### EXERCISE
Search the entries below for the string "What" and copy the lines that hold it.
----- ENTRIES PROVIDED -----
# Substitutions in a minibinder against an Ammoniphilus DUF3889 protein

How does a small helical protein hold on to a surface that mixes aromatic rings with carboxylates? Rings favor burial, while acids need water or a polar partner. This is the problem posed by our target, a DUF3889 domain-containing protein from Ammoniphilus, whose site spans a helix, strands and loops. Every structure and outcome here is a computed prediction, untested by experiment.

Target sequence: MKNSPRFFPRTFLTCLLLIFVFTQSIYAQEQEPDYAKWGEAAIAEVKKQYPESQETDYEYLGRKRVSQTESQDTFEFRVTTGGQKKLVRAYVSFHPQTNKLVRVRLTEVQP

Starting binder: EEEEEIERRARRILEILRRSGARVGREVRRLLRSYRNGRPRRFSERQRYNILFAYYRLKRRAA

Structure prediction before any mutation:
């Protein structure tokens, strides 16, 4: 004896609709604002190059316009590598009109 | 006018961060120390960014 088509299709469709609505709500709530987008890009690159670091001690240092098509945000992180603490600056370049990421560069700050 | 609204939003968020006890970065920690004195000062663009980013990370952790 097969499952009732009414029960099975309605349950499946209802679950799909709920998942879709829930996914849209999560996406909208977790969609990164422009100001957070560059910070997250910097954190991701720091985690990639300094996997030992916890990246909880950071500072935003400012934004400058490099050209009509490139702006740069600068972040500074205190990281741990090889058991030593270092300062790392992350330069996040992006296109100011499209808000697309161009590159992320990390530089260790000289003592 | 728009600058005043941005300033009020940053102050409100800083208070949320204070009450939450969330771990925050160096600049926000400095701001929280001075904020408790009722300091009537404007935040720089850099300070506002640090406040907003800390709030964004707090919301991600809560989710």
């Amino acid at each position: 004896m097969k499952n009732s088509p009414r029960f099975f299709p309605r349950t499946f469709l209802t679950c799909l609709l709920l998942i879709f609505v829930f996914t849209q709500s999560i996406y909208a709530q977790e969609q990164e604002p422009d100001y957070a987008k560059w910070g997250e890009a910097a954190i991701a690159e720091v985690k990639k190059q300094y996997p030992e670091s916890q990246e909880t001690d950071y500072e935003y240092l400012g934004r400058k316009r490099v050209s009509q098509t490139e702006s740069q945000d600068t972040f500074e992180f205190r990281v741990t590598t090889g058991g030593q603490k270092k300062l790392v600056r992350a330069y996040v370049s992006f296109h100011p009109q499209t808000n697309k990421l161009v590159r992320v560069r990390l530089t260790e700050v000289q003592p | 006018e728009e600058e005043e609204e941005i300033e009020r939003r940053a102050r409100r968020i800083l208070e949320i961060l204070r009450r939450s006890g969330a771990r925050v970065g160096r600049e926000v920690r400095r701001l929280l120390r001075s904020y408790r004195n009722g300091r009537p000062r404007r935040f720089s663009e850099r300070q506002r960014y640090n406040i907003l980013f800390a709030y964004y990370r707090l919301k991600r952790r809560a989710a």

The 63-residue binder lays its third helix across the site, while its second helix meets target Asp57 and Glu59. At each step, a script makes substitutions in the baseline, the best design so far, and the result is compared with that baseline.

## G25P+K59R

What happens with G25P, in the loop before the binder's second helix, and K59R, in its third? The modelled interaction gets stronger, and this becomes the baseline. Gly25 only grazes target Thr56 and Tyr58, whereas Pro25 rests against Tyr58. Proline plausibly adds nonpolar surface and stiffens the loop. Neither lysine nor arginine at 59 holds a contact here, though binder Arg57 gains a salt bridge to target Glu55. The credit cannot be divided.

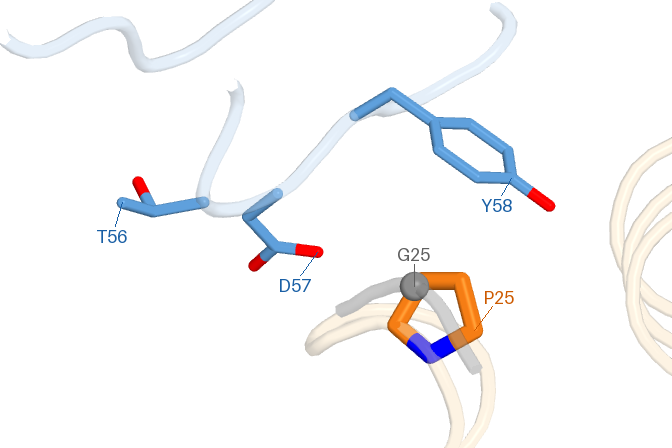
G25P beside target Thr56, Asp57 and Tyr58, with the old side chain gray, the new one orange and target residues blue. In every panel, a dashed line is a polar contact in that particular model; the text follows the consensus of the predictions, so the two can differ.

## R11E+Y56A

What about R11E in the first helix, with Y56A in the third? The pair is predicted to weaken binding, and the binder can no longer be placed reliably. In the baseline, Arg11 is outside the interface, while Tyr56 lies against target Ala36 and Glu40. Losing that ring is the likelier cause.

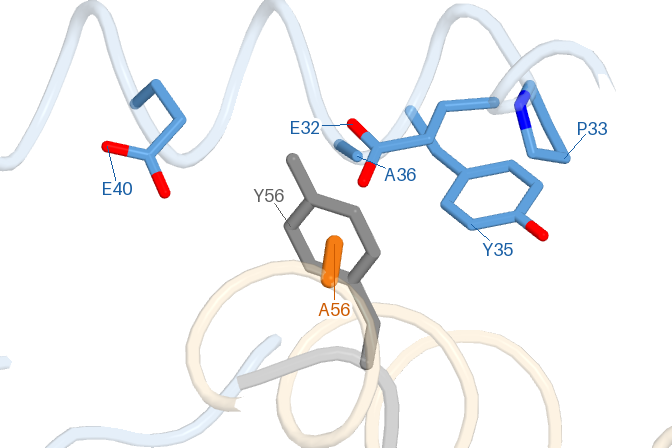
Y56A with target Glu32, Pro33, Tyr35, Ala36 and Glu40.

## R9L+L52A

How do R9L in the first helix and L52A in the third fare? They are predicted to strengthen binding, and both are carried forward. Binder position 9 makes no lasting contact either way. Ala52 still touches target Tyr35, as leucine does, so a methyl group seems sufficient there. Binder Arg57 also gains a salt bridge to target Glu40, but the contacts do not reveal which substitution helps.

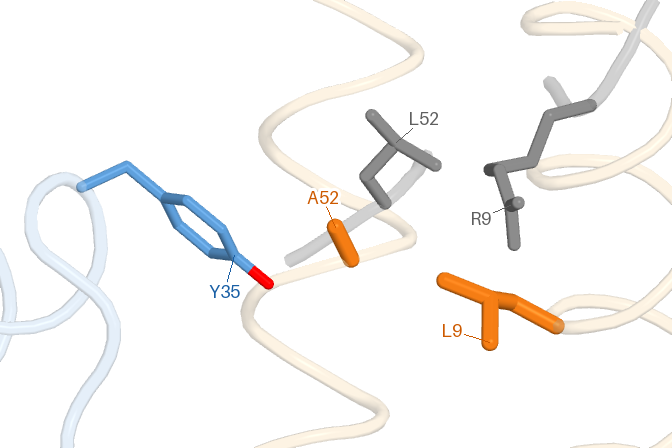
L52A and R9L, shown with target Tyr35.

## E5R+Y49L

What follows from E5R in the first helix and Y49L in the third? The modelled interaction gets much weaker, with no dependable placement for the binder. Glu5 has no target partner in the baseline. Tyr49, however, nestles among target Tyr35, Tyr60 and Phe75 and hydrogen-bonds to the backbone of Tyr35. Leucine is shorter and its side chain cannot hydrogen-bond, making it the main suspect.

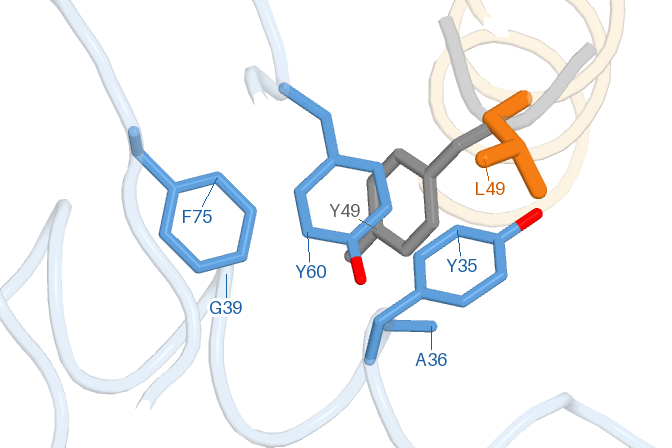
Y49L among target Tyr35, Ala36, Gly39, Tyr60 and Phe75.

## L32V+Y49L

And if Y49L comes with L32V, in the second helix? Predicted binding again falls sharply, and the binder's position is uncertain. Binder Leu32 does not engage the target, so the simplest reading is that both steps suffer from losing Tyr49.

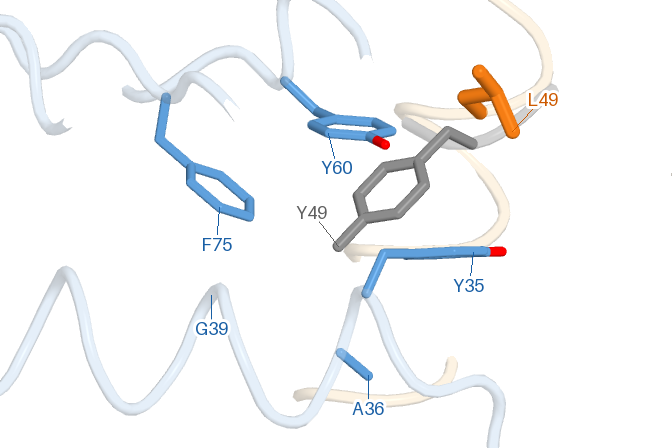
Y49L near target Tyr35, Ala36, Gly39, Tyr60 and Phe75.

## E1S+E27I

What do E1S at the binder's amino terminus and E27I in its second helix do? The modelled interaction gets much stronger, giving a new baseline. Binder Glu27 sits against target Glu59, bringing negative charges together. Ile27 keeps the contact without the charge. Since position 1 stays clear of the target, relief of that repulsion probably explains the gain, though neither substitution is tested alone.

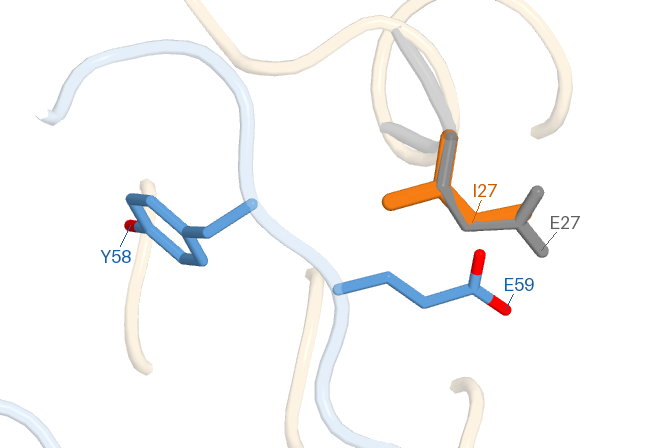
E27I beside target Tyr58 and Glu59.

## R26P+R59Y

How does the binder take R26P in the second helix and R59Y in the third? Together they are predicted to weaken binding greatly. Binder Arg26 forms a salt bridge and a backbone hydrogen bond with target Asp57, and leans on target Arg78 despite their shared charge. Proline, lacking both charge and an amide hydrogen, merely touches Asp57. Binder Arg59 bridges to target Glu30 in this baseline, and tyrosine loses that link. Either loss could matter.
-----
### SOLUTION TO THE PROBLEM
What happens with G25P, in the loop before the binder's second helix, and K59R, in its third? The modelled interaction gets stronger, and this becomes the baseline. Gly25 only grazes target Thr56 and Tyr58, whereas Pro25 rests against Tyr58. Proline plausibly adds nonpolar surface and stiffens the loop. Neither lysine nor arginine at 59 holds a contact here, though binder Arg57 gains a salt bridge to target Glu55. The credit cannot be divided.
What about R11E in the first helix, with Y56A in the third? The pair is predicted to weaken binding, and the binder can no longer be placed reliably. In the baseline, Arg11 is outside the interface, while Tyr56 lies against target Ala36 and Glu40. Losing that ring is the likelier cause.
What follows from E5R in the first helix and Y49L in the third? The modelled interaction gets much weaker, with no dependable placement for the binder. Glu5 has no target partner in the baseline. Tyr49, however, nestles among target Tyr35, Tyr60 and Phe75 and hydrogen-bonds to the backbone of Tyr35. Leucine is shorter and its side chain cannot hydrogen-bond, making it the main suspect.
What do E1S at the binder's amino terminus and E27I in its second helix do? The modelled interaction gets much stronger, giving a new baseline. Binder Glu27 sits against target Glu59, bringing negative charges together. Ile27 keeps the contact without the charge. Since position 1 stays clear of the target, relief of that repulsion probably explains the gain, though neither substitution is tested alone.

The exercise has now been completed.